EXERCISE AIM: Send back the data below exactly. Drop every picture.

PROVIDED DATA:
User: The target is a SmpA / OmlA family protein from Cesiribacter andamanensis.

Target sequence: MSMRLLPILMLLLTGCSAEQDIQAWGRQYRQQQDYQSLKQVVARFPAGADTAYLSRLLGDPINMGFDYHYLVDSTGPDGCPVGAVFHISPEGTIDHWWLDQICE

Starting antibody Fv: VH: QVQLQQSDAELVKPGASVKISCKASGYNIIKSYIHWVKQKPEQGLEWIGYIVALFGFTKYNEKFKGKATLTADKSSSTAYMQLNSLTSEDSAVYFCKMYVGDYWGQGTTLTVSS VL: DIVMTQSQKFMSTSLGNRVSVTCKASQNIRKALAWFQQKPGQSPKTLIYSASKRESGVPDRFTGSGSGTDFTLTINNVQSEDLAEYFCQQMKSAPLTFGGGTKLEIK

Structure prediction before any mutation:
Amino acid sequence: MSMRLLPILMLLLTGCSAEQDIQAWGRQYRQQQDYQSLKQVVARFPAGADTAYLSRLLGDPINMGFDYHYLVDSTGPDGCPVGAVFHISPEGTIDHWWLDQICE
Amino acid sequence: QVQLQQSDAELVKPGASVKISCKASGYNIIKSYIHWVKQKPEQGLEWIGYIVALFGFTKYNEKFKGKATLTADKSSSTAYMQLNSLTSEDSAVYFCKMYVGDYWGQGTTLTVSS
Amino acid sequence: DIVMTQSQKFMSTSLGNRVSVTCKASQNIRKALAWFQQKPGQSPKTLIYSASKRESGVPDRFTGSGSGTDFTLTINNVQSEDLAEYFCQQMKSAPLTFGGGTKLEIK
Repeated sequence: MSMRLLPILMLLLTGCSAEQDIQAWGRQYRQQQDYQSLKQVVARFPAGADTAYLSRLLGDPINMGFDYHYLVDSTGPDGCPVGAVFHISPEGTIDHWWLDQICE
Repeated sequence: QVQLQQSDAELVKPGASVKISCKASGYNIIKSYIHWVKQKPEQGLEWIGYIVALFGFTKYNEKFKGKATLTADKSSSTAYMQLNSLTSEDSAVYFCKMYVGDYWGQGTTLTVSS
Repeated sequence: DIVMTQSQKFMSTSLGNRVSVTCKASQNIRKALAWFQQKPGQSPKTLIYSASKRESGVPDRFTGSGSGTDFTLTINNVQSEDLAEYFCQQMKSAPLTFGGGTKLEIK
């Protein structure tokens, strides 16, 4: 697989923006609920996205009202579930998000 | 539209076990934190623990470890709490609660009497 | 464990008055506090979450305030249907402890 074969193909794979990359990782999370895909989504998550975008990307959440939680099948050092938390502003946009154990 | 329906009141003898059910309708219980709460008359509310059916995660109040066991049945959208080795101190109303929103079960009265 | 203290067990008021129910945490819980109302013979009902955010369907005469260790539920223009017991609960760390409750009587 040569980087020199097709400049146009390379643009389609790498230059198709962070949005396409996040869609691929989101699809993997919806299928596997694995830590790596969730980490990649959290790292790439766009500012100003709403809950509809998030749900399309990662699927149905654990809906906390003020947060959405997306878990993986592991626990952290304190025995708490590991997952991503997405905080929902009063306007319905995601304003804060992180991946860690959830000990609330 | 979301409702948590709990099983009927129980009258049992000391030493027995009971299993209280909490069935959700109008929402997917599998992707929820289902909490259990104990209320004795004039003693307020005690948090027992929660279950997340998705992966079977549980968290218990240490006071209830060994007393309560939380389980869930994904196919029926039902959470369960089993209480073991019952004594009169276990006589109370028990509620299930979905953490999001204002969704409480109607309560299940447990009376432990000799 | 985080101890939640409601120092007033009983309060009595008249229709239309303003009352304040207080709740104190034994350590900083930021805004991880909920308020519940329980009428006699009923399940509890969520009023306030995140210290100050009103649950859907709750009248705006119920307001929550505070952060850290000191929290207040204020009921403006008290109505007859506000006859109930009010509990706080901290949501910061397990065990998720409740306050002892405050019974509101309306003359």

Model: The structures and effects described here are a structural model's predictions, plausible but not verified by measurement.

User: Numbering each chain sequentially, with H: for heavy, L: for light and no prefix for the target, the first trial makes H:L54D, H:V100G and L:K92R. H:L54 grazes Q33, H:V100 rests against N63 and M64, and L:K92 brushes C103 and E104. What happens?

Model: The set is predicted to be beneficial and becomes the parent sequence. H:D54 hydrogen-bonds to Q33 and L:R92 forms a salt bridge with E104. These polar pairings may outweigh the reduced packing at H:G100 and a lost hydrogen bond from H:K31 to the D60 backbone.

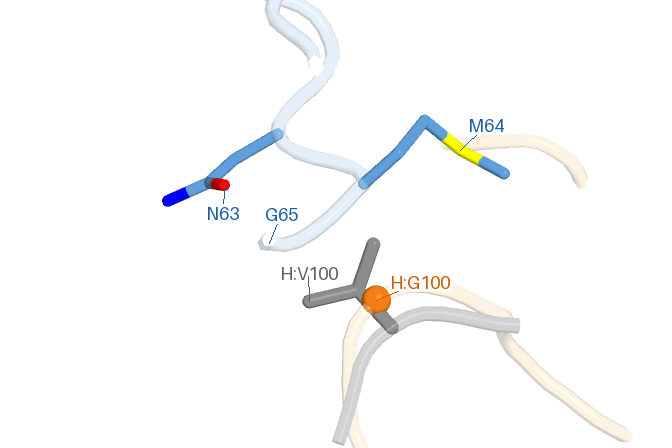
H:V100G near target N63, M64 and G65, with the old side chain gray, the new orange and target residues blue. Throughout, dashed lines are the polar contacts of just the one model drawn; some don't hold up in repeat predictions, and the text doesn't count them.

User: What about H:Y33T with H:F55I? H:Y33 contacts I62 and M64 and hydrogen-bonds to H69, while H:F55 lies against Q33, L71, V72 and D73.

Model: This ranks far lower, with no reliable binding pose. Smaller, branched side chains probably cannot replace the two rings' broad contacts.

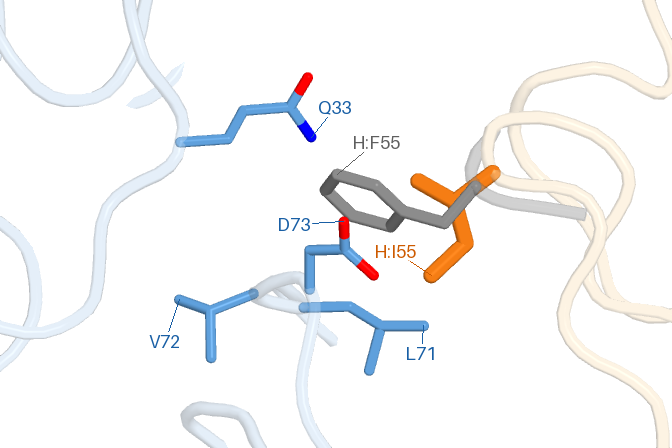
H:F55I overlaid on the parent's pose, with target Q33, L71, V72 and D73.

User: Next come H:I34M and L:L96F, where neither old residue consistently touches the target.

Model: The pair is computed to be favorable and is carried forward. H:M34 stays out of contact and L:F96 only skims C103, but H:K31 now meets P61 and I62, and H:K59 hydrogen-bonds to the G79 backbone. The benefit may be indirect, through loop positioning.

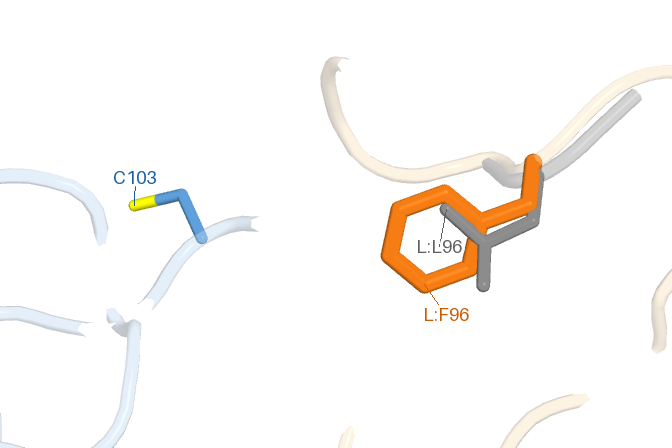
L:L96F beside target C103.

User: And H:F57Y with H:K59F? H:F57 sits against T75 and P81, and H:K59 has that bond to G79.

FINISHED EXERCISE:
User: The target is a SmpA / OmlA family protein from Cesiribacter andamanensis.

Target sequence: MSMRLLPILMLLLTGCSAEQDIQAWGRQYRQQQDYQSLKQVVARFPAGADTAYLSRLLGDPINMGFDYHYLVDSTGPDGCPVGAVFHISPEGTIDHWWLDQICE

Starting antibody Fv: VH: QVQLQQSDAELVKPGASVKISCKASGYNIIKSYIHWVKQKPEQGLEWIGYIVALFGFTKYNEKFKGKATLTADKSSSTAYMQLNSLTSEDSAVYFCKMYVGDYWGQGTTLTVSS VL: DIVMTQSQKFMSTSLGNRVSVTCKASQNIRKALAWFQQKPGQSPKTLIYSASKRESGVPDRFTGSGSGTDFTLTINNVQSEDLAEYFCQQMKSAPLTFGGGTKLEIK

Structure prediction before any mutation:
Amino acid sequence: MSMRLLPILMLLLTGCSAEQDIQAWGRQYRQQQDYQSLKQVVARFPAGADTAYLSRLLGDPINMGFDYHYLVDSTGPDGCPVGAVFHISPEGTIDHWWLDQICE
Amino acid sequence: QVQLQQSDAELVKPGASVKISCKASGYNIIKSYIHWVKQKPEQGLEWIGYIVALFGFTKYNEKFKGKATLTADKSSSTAYMQLNSLTSEDSAVYFCKMYVGDYWGQGTTLTVSS
Amino acid sequence: DIVMTQSQKFMSTSLGNRVSVTCKASQNIRKALAWFQQKPGQSPKTLIYSASKRESGVPDRFTGSGSGTDFTLTINNVQSEDLAEYFCQQMKSAPLTFGGGTKLEIK
Repeated sequence: MSMRLLPILMLLLTGCSAEQDIQAWGRQYRQQQDYQSLKQVVARFPAGADTAYLSRLLGDPINMGFDYHYLVDSTGPDGCPVGAVFHISPEGTIDHWWLDQICE
Repeated sequence: QVQLQQSDAELVKPGASVKISCKASGYNIIKSYIHWVKQKPEQGLEWIGYIVALFGFTKYNEKFKGKATLTADKSSSTAYMQLNSLTSEDSAVYFCKMYVGDYWGQGTTLTVSS
Repeated sequence: DIVMTQSQKFMSTSLGNRVSVTCKASQNIRKALAWFQQKPGQSPKTLIYSASKRESGVPDRFTGSGSGTDFTLTINNVQSEDLAEYFCQQMKSAPLTFGGGTKLEIK
């Protein structure tokens, strides 16, 4: 697989923006609920996205009202579930998000 | 539209076990934190623990470890709490609660009497 | 464990008055506090979450305030249907402890 074969193909794979990359990782999370895909989504998550975008990307959440939680099948050092938390502003946009154990 | 329906009141003898059910309708219980709460008359509310059916995660109040066991049945959208080795101190109303929103079960009265 | 203290067990008021129910945490819980109302013979009902955010369907005469260790539920223009017991609960760390409750009587 040569980087020199097709400049146009390379643009389609790498230059198709962070949005396409996040869609691929989101699809993997919806299928596997694995830590790596969730980490990649959290790292790439766009500012100003709403809950509809998030749900399309990662699927149905654990809906906390003020947060959405997306878990993986592991626990952290304190025995708490590991997952991503997405905080929902009063306007319905995601304003804060992180991946860690959830000990609330 | 979301409702948590709990099983009927129980009258049992000391030493027995009971299993209280909490069935959700109008929402997917599998992707929820289902909490259990104990209320004795004039003693307020005690948090027992929660279950997340998705992966079977549980968290218990240490006071209830060994007393309560939380389980869930994904196919029926039902959470369960089993209480073991019952004594009169276990006589109370028990509620299930979905953490999001204002969704409480109607309560299940447990009376432990000799 | 985080101890939640409601120092007033009983309060009595008249229709239309303003009352304040207080709740104190034994350590900083930021805004991880909920308020519940329980009428006699009923399940509890969520009023306030995140210290100050009103649950859907709750009248705006119920307001929550505070952060850290000191929290207040204020009921403006008290109505007859506000006859109930009010509990706080901290949501910061397990065990998720409740306050002892405050019974509101309306003359």

Model: The structures and effects described here are a structural model's predictions, plausible but not verified by measurement.

User: Numbering each chain sequentially, with H: for heavy, L: for light and no prefix for the target, the first trial makes H:L54D, H:V100G and L:K92R. H:L54 grazes Q33, H:V100 rests against N63 and M64, and L:K92 brushes C103 and E104. What happens?

Model: The set is predicted to be beneficial and becomes the parent sequence. H:D54 hydrogen-bonds to Q33 and L:R92 forms a salt bridge with E104. These polar pairings may outweigh the reduced packing at H:G100 and a lost hydrogen bond from H:K31 to the D60 backbone.

H:V100G near target N63, M64 and G65, with the old side chain gray, the new orange and target residues blue. Throughout, dashed lines are the polar contacts of just the one model drawn; some don't hold up in repeat predictions, and the text doesn't count them.

User: What about H:Y33T with H:F55I? H:Y33 contacts I62 and M64 and hydrogen-bonds to H69, while H:F55 lies against Q33, L71, V72 and D73.

Model: This ranks far lower, with no reliable binding pose. Smaller, branched side chains probably cannot replace the two rings' broad contacts.

H:F55I overlaid on the parent's pose, with target Q33, L71, V72 and D73.

User: Next come H:I34M and L:L96F, where neither old residue consistently touches the target.

Model: The pair is computed to be favorable and is carried forward. H:M34 stays out of contact and L:F96 only skims C103, but H:K31 now meets P61 and I62, and H:K59 hydrogen-bonds to the G79 backbone. The benefit may be indirect, through loop positioning.

L:L96F beside target C103.

User: And H:F57Y with H:K59F? H:F57 sits against T75 and P81, and H:K59 has that bond to G79.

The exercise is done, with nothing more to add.